▶ _Work to complete_
Retype the material that follows exactly, limited to the lines from the one with "## Design 2: Asn18" through the one with "## Design 4: Lys8, Trp22 and Asn28", and keep out all pictures.

▶ _Records supplied_
================================

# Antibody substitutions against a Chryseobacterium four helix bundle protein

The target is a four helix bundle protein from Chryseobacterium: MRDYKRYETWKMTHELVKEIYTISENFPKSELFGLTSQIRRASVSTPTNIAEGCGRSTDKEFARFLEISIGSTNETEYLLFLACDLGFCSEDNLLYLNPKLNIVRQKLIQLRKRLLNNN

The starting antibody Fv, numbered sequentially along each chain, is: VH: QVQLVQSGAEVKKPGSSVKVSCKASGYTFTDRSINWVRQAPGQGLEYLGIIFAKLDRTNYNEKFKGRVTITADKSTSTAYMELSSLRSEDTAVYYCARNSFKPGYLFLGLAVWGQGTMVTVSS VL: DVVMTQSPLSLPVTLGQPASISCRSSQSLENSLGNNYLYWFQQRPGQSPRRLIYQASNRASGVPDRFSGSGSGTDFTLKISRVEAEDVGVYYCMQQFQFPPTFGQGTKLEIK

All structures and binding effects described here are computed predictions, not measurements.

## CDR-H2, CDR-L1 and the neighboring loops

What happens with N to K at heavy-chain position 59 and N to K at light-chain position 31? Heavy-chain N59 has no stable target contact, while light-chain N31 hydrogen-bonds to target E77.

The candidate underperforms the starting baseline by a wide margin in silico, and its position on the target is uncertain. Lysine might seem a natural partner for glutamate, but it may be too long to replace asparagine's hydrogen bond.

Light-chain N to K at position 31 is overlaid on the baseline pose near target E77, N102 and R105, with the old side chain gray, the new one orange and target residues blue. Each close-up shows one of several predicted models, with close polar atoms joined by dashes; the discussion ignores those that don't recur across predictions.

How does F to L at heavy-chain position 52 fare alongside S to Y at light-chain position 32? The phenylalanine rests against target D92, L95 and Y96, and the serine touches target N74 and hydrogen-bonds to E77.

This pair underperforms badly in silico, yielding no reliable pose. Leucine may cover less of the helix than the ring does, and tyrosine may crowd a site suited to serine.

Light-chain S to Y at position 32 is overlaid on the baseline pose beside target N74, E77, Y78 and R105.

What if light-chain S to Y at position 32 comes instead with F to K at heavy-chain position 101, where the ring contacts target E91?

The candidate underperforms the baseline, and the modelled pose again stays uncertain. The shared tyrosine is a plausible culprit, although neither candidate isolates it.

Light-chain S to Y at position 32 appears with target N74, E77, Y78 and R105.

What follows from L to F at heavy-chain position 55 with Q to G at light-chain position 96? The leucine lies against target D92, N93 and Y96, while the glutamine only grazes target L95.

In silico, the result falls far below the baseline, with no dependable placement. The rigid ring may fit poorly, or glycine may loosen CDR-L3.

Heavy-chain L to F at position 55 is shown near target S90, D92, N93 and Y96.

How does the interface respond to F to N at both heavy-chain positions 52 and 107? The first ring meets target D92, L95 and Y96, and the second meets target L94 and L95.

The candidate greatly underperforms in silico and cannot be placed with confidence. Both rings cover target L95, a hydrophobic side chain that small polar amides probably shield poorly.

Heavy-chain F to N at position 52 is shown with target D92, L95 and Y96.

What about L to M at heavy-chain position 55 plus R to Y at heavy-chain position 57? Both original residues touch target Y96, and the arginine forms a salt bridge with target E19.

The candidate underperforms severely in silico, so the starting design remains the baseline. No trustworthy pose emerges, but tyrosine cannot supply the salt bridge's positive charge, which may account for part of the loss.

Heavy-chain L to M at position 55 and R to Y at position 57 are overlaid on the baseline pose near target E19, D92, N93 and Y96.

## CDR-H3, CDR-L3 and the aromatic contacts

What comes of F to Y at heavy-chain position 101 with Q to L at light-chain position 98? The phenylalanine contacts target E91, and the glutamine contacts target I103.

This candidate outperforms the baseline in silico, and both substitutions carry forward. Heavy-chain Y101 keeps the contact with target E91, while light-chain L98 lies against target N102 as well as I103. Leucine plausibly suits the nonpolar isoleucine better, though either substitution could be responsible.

================================

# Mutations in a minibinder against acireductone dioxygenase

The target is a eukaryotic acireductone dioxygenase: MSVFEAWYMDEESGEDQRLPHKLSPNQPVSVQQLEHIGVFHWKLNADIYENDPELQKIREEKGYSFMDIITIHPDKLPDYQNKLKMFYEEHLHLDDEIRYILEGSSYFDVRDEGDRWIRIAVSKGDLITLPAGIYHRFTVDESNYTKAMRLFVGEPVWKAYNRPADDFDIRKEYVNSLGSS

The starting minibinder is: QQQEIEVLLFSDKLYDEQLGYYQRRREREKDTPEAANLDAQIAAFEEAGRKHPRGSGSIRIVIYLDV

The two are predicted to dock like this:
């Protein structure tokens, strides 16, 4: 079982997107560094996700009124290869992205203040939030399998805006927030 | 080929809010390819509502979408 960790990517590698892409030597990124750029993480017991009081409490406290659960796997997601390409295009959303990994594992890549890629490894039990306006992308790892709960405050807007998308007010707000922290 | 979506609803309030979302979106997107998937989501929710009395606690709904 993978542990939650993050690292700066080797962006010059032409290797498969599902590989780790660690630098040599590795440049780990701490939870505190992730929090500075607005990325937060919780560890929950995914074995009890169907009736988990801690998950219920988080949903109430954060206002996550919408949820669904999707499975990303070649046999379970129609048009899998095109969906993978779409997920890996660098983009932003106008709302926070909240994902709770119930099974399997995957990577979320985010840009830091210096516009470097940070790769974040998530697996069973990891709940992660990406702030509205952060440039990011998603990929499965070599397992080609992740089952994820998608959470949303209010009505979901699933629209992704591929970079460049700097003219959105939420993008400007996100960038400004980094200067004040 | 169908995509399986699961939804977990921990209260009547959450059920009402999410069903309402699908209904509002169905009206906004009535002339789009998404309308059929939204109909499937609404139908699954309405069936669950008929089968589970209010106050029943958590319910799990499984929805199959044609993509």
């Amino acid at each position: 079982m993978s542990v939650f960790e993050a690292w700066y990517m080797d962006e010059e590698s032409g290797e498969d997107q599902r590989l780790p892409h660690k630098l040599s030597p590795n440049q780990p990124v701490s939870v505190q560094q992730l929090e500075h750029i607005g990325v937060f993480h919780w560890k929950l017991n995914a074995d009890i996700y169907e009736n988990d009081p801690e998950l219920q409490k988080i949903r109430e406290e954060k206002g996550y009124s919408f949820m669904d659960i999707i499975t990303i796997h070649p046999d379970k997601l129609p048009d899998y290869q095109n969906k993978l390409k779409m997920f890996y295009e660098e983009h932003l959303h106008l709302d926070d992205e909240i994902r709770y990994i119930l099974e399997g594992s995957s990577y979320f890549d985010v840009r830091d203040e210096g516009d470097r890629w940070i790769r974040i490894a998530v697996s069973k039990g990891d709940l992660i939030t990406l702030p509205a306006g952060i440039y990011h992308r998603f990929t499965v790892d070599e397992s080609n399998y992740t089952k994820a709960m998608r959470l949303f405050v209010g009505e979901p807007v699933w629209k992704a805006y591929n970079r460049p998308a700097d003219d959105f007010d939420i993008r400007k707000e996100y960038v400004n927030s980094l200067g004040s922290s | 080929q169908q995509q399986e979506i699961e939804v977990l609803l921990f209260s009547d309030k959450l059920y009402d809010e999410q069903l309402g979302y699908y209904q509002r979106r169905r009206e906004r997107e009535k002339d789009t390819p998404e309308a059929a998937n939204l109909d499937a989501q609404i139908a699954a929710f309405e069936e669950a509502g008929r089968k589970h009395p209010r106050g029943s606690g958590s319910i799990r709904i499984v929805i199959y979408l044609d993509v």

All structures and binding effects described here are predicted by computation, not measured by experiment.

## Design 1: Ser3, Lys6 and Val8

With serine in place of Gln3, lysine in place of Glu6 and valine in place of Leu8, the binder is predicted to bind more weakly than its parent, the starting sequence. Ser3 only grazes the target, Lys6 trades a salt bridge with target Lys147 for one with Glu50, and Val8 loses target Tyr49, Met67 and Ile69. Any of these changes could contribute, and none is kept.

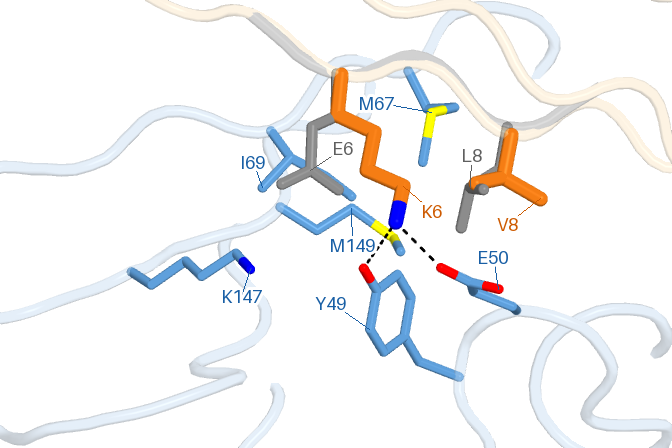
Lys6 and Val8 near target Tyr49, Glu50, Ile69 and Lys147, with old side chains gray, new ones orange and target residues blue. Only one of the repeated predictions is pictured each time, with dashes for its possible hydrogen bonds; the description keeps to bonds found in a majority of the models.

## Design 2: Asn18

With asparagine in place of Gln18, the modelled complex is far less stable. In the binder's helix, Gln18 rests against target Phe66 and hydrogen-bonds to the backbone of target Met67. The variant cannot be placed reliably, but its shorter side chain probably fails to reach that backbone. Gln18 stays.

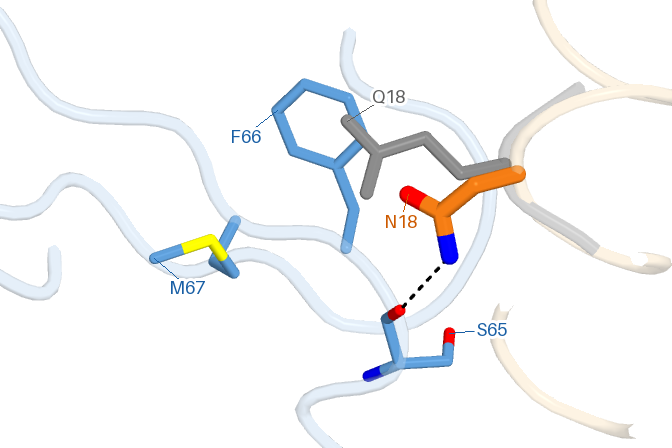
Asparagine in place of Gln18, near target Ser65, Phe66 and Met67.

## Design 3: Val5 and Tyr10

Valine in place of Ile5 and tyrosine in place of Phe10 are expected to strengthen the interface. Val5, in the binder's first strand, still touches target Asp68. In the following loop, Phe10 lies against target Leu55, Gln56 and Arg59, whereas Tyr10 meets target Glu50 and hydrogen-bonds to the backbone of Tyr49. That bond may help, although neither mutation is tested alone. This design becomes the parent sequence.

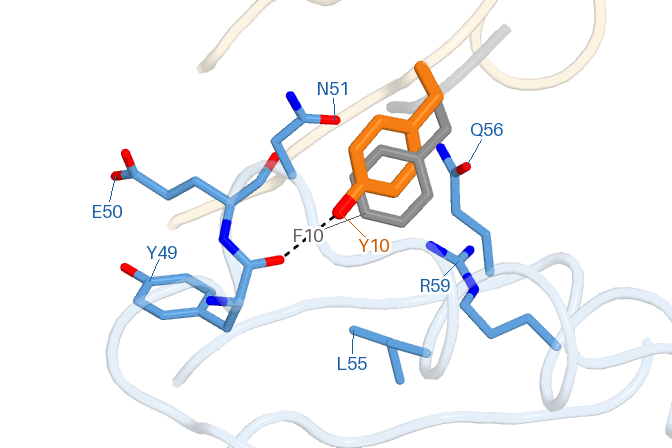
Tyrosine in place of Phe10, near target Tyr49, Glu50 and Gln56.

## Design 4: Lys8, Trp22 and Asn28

================================

▶ _Exercise result_
## Design 2: Asn18

With asparagine in place of Gln18, the modelled complex is far less stable. In the binder's helix, Gln18 rests against target Phe66 and hydrogen-bonds to the backbone of target Met67. The variant cannot be placed reliably, but its shorter side chain probably fails to reach that backbone. Gln18 stays.

Asparagine in place of Gln18, near target Ser65, Phe66 and Met67.

## Design 3: Val5 and Tyr10

Valine in place of Ile5 and tyrosine in place of Phe10 are expected to strengthen the interface. Val5, in the binder's first strand, still touches target Asp68. In the following loop, Phe10 lies against target Leu55, Gln56 and Arg59, whereas Tyr10 meets target Glu50 and hydrogen-bonds to the backbone of Tyr49. That bond may help, although neither mutation is tested alone. This design becomes the parent sequence.

Tyrosine in place of Phe10, near target Tyr49, Glu50 and Gln56.

## Design 4: Lys8, Trp22 and Asn28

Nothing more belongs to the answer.